Material provided —
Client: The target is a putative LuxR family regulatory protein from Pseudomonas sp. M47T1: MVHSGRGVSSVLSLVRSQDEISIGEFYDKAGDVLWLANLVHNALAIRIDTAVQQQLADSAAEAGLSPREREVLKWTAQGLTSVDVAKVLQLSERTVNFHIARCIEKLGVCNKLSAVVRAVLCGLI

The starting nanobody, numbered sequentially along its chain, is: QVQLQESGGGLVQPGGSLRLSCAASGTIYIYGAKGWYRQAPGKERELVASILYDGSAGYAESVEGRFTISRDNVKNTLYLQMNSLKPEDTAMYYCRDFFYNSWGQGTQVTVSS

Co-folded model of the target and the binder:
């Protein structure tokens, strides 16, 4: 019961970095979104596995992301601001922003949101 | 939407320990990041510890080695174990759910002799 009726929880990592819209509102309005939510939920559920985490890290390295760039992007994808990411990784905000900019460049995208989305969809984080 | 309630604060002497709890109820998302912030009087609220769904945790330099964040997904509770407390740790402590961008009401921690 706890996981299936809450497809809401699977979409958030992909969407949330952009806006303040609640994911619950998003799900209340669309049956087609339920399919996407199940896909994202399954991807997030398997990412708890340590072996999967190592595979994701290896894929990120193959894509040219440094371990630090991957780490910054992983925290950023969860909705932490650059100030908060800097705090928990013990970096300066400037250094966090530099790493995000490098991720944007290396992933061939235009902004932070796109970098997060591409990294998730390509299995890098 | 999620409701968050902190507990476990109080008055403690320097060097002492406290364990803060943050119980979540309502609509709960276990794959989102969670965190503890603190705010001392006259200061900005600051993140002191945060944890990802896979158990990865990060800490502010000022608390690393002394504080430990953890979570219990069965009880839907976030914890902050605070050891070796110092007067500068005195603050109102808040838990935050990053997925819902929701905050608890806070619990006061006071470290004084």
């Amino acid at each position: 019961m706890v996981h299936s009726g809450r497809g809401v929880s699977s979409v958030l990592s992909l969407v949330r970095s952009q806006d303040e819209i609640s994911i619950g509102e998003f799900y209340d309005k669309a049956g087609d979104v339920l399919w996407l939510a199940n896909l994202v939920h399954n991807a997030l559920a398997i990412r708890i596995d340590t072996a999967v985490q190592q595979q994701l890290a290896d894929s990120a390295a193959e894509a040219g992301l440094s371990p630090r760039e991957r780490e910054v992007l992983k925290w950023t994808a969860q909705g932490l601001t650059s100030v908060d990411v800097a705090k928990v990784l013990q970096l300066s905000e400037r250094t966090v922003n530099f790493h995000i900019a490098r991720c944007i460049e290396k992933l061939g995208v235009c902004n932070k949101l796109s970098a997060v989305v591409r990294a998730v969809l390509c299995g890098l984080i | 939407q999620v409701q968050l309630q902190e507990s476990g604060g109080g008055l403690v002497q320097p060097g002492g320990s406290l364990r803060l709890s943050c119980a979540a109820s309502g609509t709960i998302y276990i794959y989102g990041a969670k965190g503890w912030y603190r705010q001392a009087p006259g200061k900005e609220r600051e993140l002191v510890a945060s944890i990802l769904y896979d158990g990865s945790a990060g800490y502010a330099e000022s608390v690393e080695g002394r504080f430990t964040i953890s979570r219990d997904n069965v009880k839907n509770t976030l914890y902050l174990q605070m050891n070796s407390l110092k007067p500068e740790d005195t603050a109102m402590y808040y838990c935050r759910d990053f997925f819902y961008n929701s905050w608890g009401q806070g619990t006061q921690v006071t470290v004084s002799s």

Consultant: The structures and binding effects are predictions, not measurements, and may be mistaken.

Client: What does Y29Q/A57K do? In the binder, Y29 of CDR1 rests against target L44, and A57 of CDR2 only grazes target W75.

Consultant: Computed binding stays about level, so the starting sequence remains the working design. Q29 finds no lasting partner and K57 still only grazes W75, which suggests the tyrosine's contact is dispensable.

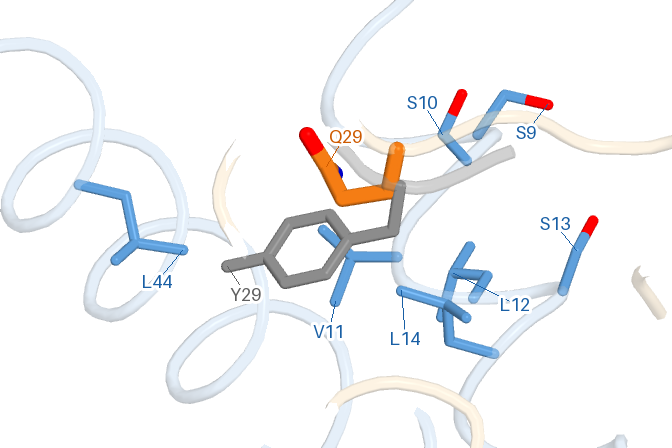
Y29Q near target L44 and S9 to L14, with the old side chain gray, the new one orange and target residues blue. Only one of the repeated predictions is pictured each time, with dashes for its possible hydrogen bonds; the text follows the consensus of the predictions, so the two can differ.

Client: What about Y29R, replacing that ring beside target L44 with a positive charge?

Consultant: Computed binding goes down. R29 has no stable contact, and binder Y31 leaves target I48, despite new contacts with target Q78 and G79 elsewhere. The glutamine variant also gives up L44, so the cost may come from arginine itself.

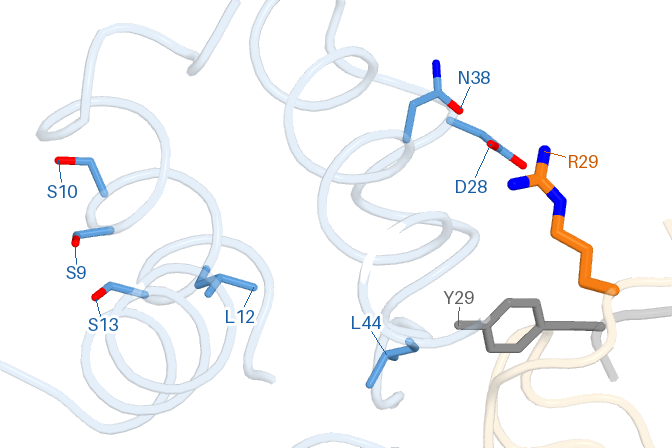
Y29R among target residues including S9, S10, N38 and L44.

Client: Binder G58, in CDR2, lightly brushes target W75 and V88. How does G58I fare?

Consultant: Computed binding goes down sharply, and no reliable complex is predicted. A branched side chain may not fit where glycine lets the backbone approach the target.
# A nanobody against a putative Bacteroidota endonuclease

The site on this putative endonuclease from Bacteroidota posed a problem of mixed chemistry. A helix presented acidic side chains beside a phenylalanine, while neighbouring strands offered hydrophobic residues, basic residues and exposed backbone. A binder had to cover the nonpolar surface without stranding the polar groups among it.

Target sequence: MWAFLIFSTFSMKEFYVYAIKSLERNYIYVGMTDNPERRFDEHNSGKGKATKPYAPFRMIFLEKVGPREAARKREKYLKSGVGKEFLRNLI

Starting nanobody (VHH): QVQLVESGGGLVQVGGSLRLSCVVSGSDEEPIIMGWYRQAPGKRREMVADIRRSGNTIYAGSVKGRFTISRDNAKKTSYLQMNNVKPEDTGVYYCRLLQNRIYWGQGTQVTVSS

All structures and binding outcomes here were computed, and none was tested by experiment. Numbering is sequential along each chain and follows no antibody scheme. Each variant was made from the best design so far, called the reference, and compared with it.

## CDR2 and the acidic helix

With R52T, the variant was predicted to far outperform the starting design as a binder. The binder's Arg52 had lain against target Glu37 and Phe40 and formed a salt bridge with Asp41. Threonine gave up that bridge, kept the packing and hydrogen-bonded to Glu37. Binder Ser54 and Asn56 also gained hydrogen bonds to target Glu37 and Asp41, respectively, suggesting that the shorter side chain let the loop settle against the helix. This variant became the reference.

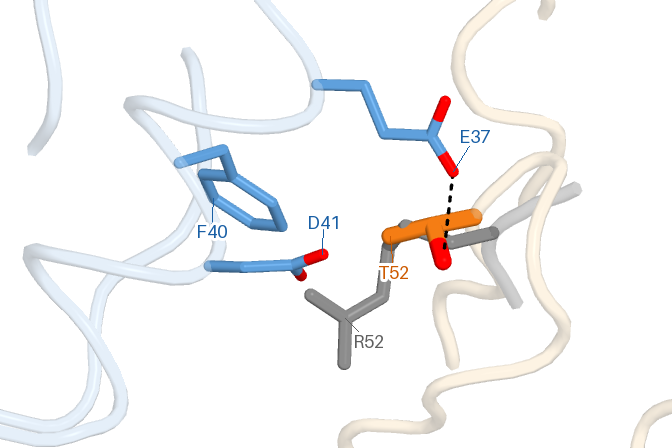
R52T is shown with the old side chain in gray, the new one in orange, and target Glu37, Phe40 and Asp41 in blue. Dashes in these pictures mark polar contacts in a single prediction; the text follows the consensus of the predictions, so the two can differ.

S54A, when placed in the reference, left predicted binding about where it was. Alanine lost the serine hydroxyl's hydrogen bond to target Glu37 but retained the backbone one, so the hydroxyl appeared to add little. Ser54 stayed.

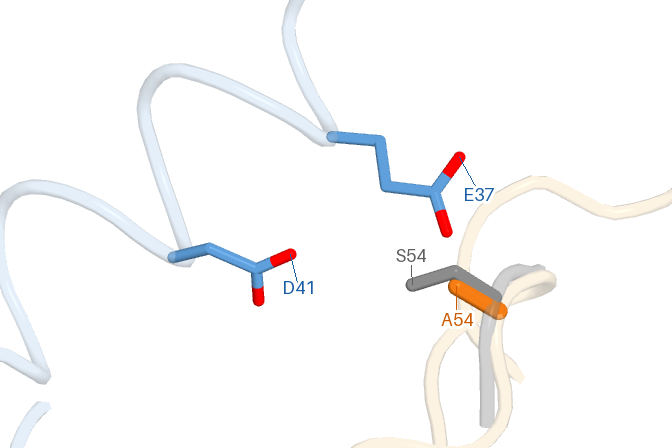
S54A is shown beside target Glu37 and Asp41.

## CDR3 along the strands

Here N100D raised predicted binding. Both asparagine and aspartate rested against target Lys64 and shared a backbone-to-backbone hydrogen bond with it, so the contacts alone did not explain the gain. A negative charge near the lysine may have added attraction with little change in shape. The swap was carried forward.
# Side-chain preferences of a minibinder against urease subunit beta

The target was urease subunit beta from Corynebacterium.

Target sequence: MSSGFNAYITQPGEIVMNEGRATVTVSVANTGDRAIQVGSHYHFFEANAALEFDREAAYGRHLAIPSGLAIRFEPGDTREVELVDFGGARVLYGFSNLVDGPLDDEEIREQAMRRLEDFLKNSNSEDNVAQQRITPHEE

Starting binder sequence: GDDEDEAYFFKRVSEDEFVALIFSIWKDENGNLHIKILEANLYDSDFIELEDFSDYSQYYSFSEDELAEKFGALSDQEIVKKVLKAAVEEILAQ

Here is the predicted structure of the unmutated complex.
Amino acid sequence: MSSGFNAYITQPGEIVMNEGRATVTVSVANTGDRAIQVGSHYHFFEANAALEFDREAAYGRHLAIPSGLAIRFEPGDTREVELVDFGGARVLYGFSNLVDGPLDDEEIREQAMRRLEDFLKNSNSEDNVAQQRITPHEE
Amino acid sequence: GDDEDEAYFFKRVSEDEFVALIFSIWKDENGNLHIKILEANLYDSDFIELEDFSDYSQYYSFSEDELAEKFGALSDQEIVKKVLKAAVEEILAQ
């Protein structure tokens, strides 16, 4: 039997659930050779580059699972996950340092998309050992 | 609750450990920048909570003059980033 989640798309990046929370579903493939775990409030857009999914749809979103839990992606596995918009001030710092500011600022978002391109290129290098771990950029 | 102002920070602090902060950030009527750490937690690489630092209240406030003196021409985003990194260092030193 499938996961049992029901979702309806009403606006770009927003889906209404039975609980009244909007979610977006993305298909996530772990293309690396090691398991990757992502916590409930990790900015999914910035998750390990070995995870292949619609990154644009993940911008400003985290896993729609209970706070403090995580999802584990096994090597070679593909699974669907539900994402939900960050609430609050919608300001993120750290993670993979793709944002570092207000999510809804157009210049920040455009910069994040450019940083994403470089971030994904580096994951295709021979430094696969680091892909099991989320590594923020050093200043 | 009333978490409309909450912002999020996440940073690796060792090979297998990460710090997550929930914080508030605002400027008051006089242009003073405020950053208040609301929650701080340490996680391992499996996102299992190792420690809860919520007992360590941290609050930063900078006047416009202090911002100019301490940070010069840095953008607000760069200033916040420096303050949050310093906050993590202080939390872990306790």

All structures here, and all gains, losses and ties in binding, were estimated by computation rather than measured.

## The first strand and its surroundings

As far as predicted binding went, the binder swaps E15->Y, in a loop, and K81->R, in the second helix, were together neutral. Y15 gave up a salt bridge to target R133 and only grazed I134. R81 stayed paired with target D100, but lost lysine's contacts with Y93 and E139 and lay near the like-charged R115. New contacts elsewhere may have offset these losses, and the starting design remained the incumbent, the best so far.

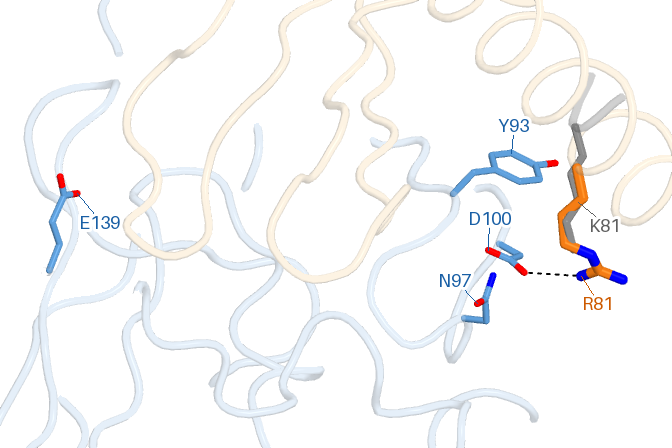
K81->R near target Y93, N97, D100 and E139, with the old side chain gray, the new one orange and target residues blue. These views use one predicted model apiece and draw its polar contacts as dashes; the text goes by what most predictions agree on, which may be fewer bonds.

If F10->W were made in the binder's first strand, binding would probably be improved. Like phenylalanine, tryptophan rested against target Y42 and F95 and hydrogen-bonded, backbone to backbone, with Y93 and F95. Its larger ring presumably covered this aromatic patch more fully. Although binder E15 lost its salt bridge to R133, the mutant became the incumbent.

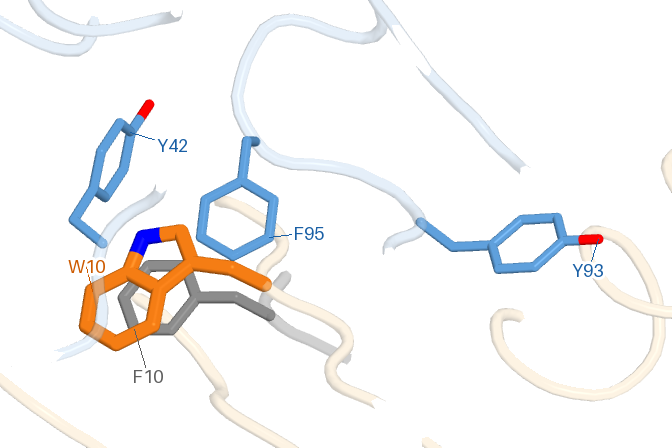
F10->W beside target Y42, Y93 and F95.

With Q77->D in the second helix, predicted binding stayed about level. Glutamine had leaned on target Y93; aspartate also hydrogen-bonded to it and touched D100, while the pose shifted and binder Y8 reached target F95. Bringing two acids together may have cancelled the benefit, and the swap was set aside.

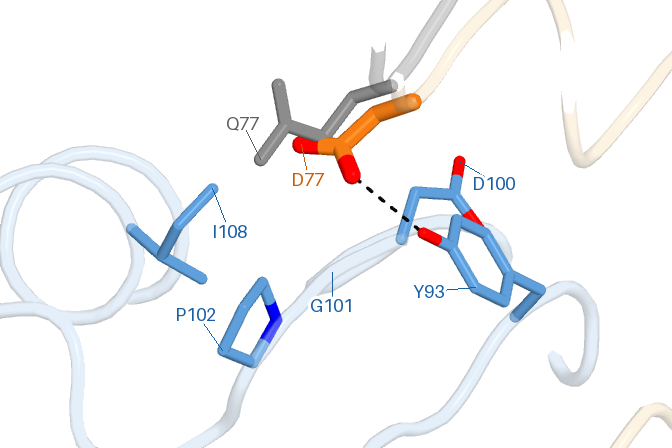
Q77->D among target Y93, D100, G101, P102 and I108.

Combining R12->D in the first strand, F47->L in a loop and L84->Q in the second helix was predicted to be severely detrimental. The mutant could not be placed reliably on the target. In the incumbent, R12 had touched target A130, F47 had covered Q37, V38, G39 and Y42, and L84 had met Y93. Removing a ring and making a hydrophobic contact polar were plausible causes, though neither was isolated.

Goal of the exercise —
Output, exactly and without pictures, the lines above that run from the one containing "With Q77->D in" through the last line of the entries, inclusive.

Task response —
With Q77->D in the second helix, predicted binding stayed about level. Glutamine had leaned on target Y93; aspartate also hydrogen-bonded to it and touched D100, while the pose shifted and binder Y8 reached target F95. Bringing two acids together may have cancelled the benefit, and the swap was set aside.

Q77->D among target Y93, D100, G101, P102 and I108.

Combining R12->D in the first strand, F47->L in a loop and L84->Q in the second helix was predicted to be severely detrimental. The mutant could not be placed reliably on the target. In the incumbent, R12 had touched target A130, F47 had covered Q37, V38, G39 and Y42, and L84 had met Y93. Removing a ring and making a hydrophobic contact polar were plausible causes, though neither was isolated.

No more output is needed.